*** Recorded data ***
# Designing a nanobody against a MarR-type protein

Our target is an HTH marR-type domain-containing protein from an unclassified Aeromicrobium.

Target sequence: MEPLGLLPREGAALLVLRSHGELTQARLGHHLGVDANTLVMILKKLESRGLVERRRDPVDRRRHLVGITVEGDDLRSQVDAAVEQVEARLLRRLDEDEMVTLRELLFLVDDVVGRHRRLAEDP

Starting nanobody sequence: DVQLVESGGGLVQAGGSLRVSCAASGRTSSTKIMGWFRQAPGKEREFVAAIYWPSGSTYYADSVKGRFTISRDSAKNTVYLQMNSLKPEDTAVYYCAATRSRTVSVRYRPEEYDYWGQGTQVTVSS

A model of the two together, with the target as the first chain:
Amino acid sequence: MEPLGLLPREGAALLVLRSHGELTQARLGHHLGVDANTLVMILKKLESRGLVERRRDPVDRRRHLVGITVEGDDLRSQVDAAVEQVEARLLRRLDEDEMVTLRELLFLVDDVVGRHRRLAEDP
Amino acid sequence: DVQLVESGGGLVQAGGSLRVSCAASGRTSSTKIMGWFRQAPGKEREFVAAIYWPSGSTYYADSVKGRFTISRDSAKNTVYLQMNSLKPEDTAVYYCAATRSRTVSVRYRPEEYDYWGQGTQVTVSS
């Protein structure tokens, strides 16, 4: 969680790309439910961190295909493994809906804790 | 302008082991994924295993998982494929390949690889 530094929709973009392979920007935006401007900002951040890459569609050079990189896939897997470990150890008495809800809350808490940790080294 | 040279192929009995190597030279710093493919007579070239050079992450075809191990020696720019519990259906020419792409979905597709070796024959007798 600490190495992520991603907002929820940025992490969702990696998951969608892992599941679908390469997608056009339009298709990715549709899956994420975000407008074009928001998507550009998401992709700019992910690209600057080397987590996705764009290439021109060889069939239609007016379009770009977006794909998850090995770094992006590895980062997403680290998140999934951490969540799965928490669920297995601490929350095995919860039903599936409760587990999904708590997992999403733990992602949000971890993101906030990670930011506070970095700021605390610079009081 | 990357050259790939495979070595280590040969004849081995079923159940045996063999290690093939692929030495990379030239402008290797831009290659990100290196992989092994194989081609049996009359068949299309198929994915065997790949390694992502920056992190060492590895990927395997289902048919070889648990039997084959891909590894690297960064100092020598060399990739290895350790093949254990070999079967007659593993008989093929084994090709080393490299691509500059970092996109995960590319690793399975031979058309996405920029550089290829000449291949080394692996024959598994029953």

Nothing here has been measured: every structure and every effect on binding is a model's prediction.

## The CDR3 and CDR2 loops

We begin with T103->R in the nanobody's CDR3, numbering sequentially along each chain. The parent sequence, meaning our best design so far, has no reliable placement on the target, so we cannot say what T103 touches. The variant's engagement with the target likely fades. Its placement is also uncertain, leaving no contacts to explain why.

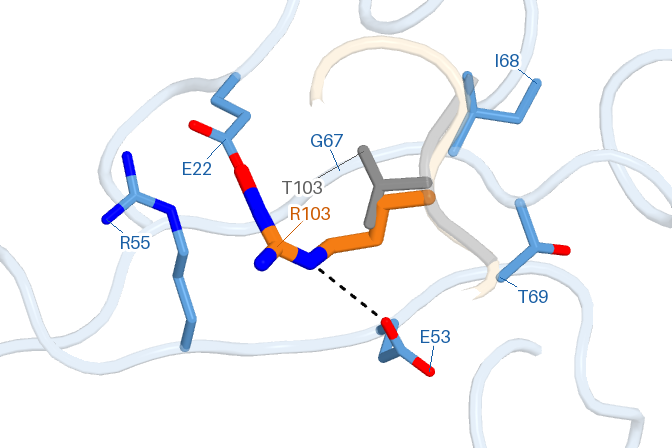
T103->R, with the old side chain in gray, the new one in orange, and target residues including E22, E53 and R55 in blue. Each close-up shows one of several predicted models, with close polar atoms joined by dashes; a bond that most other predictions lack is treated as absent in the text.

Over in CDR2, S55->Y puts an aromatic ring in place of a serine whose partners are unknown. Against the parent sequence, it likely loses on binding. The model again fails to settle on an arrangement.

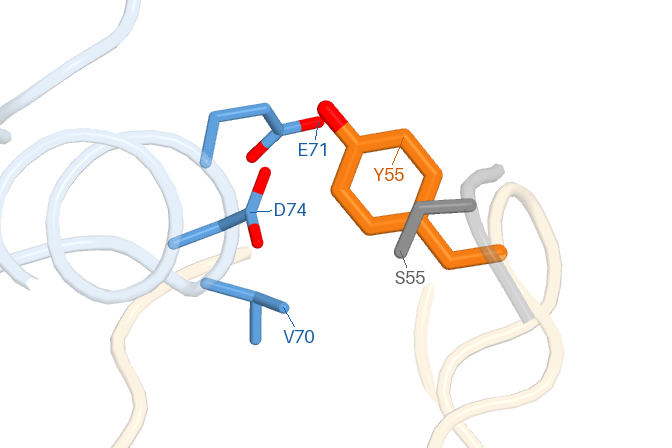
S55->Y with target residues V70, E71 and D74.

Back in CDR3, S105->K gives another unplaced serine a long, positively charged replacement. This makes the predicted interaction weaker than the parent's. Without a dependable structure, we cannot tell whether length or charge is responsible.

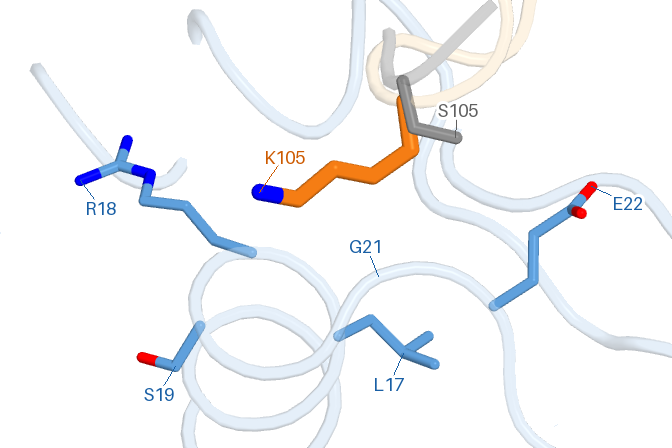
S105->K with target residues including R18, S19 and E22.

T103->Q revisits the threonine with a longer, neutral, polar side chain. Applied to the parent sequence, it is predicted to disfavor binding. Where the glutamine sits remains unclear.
***
◆ **What needs to be done**
Output nothing but the line containing "S105->K with target" and each line after it in the entries above, exactly as written.

◆ **Solution to the exercise**
S105->K with target residues including R18, S19 and E22.

T103->Q revisits the threonine with a longer, neutral, polar side chain. Applied to the parent sequence, it is predicted to disfavor binding. Where the glutamine sits remains unclear.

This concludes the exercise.